From: Piotr Gasiorowski
Message: 44170
Date: 2006-04-06

On 2006-04-06 13:02, tgpedersen wrote:

> Gk phóros "a carrying"
> Gk phorós "a carrying (person), a carrier"
>
> Latin -fer "a carrying (person, object)"
>
> The two first are recognised to be related; phorós is an adjective
> derived from the noun phóros.

Not quite. The adjective is more fundamental. <pHóros> is zero-derived
with stress retraction. However, actually, *pHorós did not survive as an
independent word in Greek, and in compounds we have <-pHóros> 'carrier'
with penult accent (but that's a Greek accentual innovation).

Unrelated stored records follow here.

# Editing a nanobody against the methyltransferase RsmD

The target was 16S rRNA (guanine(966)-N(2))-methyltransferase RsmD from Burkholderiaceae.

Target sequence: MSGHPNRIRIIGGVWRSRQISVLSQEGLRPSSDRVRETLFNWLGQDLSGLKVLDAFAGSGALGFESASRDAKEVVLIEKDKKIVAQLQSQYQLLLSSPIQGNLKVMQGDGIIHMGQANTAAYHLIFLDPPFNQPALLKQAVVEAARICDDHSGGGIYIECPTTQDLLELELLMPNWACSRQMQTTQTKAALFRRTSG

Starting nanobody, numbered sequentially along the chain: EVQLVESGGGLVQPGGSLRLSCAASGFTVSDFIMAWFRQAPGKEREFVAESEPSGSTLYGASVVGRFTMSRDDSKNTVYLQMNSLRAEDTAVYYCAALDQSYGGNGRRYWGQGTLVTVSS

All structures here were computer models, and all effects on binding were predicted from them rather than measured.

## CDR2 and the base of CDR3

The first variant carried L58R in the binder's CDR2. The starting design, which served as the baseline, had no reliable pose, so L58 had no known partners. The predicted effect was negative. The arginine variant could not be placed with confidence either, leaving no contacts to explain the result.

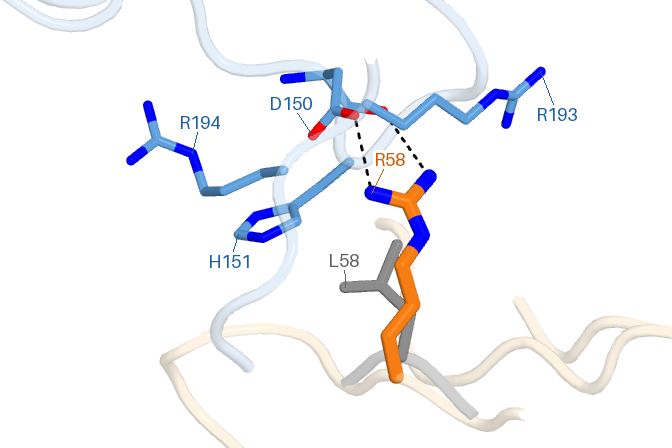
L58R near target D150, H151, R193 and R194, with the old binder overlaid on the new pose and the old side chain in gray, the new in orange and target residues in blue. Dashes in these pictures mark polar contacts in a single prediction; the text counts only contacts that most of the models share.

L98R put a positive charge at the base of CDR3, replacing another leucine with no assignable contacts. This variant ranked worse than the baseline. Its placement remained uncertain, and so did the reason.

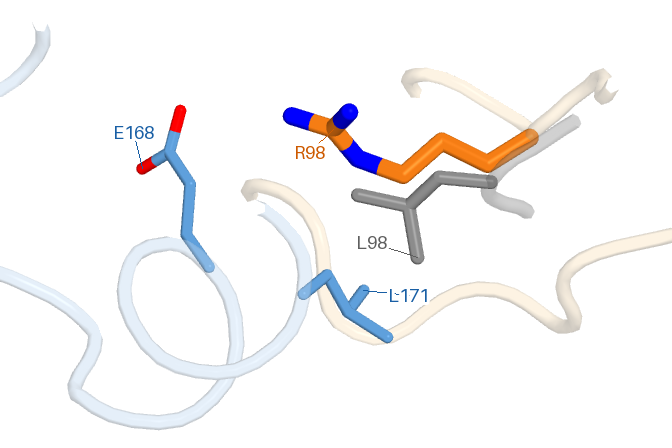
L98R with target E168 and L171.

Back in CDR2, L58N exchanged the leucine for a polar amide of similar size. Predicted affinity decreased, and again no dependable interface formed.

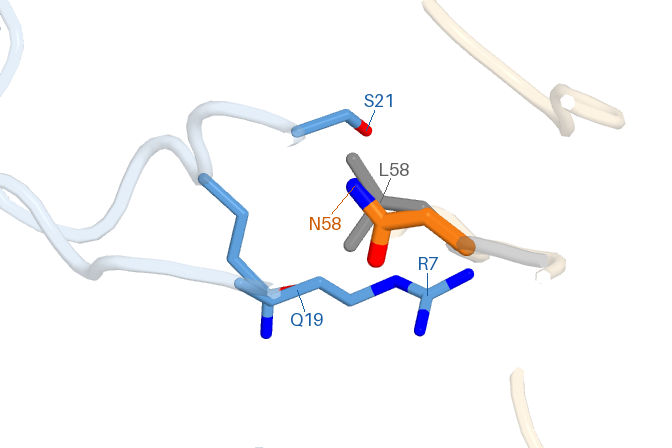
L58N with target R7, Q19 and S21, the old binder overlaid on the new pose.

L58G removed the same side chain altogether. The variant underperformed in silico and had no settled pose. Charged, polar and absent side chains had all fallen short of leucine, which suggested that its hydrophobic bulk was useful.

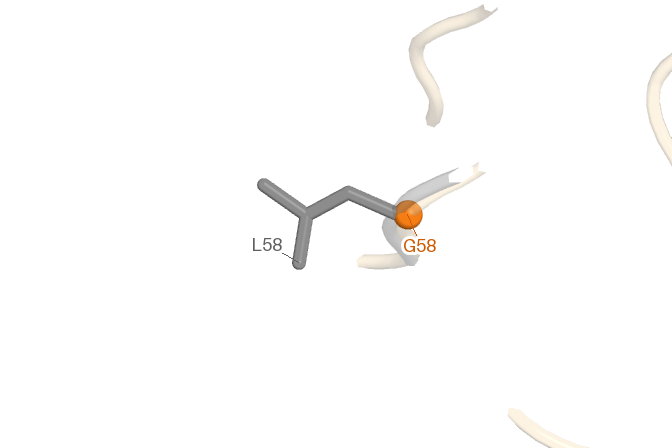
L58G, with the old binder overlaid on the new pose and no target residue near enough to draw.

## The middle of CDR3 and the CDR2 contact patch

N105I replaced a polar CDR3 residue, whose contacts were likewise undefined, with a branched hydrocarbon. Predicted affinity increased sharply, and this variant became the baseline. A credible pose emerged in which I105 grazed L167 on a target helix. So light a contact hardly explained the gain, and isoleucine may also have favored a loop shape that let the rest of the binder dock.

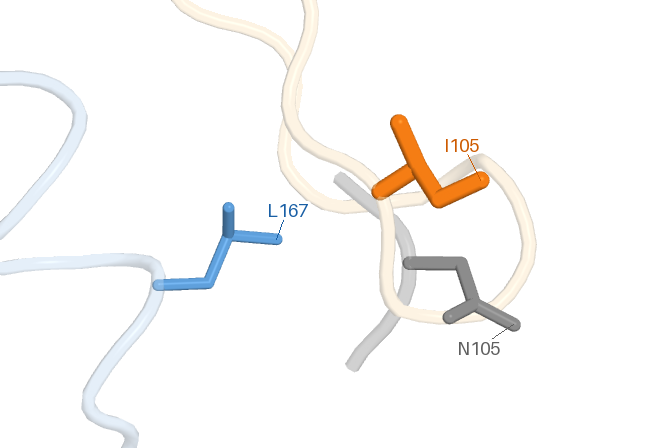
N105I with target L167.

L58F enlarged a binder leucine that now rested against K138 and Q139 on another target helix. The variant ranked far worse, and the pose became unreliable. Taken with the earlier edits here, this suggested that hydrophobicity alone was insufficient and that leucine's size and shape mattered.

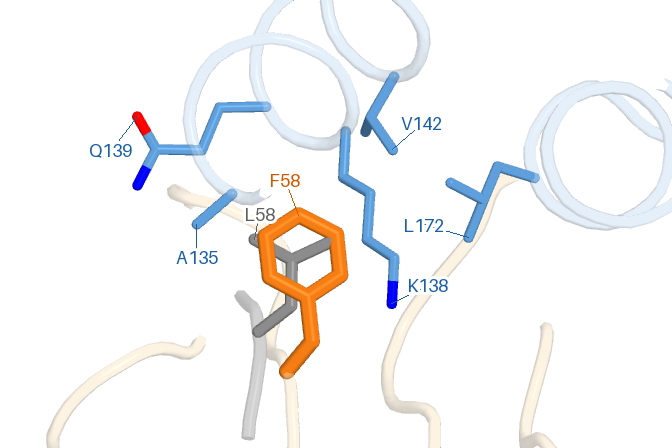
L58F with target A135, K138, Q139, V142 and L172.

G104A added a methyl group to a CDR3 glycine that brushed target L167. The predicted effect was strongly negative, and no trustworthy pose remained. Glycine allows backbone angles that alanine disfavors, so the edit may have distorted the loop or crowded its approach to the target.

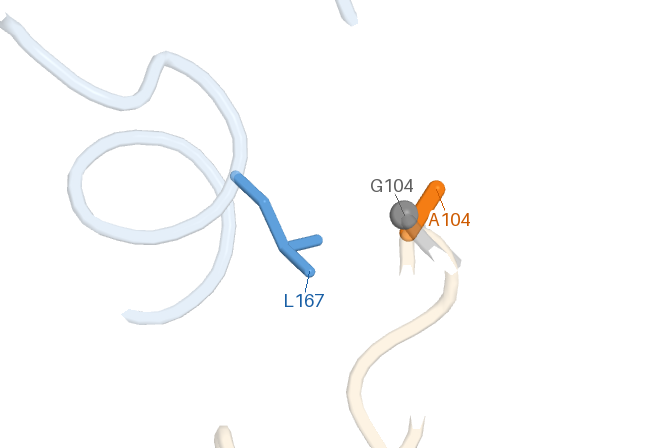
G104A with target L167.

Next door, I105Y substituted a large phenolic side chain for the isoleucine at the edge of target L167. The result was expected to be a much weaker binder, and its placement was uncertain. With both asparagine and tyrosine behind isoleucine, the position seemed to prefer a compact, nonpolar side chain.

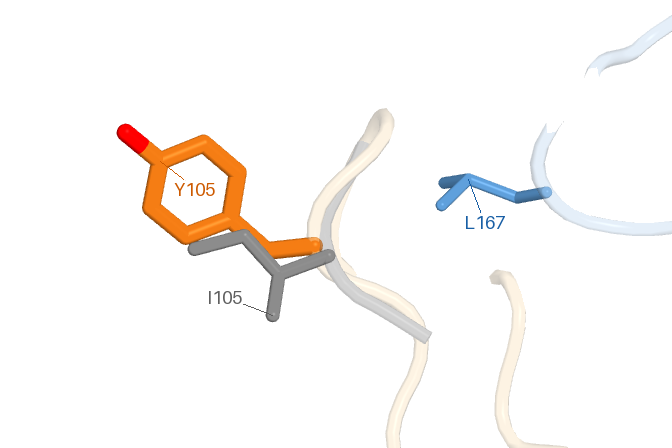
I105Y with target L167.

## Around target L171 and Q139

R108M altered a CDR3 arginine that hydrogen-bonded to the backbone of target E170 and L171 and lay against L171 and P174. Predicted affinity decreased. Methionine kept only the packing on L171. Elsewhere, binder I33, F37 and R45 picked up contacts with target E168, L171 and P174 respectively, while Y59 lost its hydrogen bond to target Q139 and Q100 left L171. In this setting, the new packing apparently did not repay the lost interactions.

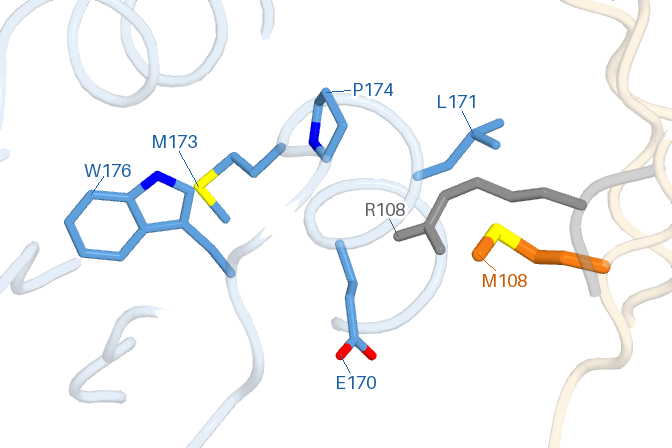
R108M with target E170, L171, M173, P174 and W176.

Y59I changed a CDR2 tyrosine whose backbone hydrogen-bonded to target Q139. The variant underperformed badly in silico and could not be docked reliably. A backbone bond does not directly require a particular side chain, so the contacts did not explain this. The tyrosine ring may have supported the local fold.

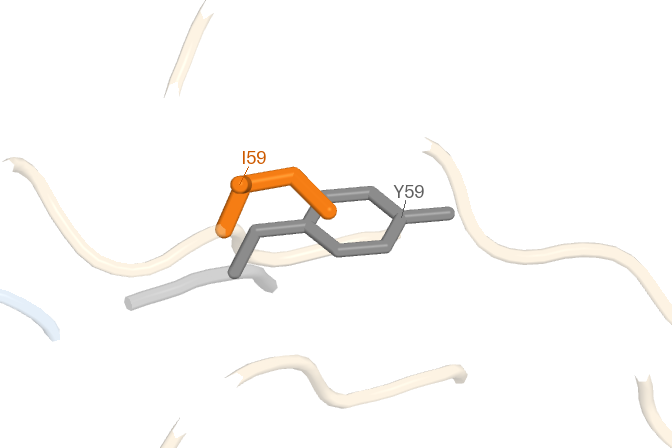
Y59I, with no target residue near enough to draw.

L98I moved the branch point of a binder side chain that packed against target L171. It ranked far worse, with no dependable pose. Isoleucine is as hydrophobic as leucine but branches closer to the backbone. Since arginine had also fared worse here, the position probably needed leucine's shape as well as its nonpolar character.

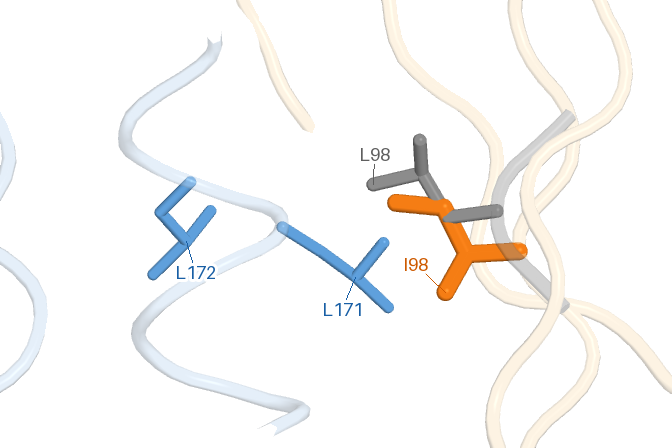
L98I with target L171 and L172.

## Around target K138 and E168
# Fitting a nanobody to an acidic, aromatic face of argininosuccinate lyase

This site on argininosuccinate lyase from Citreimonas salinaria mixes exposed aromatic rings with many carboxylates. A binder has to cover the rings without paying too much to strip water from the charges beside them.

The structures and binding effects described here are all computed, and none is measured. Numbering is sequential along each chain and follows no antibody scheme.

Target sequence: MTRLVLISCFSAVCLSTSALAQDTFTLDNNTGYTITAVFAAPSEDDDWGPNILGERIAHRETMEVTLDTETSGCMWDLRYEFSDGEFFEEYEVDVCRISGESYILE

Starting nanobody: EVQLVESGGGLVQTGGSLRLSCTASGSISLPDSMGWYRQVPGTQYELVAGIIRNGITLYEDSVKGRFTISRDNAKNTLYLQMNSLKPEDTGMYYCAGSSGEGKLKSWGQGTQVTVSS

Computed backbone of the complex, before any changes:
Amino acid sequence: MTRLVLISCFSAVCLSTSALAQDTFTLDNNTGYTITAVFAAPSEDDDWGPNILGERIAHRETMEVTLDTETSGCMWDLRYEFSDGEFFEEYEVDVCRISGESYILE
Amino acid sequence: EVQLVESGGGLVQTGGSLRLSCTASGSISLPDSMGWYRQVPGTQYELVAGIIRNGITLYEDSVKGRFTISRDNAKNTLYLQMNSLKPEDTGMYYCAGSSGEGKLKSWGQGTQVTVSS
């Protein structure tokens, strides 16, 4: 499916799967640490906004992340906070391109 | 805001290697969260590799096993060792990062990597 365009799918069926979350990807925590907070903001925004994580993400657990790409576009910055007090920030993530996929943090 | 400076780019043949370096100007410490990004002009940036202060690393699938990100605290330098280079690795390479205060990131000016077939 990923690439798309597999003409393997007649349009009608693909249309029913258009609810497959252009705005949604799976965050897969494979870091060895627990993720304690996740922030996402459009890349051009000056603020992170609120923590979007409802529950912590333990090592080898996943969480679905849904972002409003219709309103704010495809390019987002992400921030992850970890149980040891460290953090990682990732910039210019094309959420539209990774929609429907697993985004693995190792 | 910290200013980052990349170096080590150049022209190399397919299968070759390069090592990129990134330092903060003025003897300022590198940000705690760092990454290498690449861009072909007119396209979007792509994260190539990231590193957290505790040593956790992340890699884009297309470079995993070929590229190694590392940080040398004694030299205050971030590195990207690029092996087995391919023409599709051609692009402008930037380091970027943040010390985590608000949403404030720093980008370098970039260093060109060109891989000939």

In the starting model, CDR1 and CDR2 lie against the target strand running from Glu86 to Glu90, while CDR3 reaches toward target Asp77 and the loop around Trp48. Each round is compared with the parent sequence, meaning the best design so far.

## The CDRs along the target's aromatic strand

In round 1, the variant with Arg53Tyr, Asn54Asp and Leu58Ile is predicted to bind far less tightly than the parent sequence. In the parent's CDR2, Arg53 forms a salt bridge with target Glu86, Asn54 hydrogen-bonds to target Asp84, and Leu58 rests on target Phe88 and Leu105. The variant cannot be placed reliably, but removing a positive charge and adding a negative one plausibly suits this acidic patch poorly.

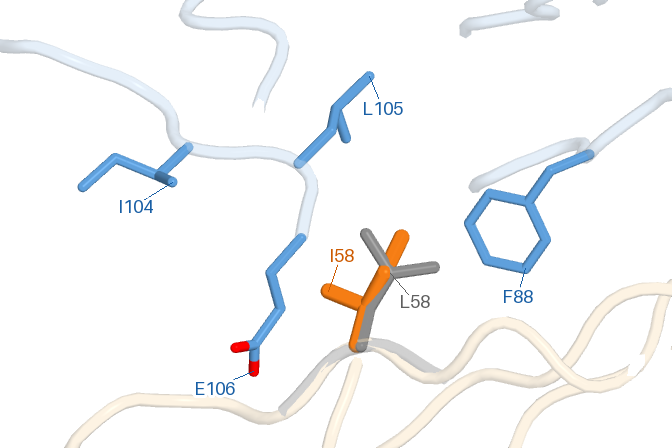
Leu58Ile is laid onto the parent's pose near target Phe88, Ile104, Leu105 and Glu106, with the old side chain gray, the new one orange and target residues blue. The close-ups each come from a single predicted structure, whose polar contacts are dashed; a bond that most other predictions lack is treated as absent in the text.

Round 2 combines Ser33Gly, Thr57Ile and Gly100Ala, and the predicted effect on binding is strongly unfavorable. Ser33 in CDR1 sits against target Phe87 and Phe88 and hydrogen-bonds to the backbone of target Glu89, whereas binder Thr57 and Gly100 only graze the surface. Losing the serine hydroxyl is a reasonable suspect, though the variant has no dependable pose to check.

> But phóros is thematic, and adjectives
> in -ós are supposedly derived from athematic nouns.

So it would seem.

> The noun -fer is athematic.

Um... Not _Latin_ -fer. It's as thematic as Gk. -pHóros. Latin has a
rule which deletes the ending -us after -r- (as in <puer>). It's m.
fru:gi-fer (pl. fru:gi-feri:), f. fru:gi-fera, n. fru:gi-ferum
'fruit-bearing'.

> So it was once N *bhér-&s (or
> *´-bh&r-s), G *bh&r-ós.
>
> The noun -fer (etc) does not occur outside of compounds.

So far you haven't shown that a root noun like *bHer- occurs in compounds!

> But since
> it is originally identical to Gk phóros and phorós, those two latter
> have their /o/'s from the fact that they can occur as independent
> words (but often they don't).

So independent words get /o/'s? Why?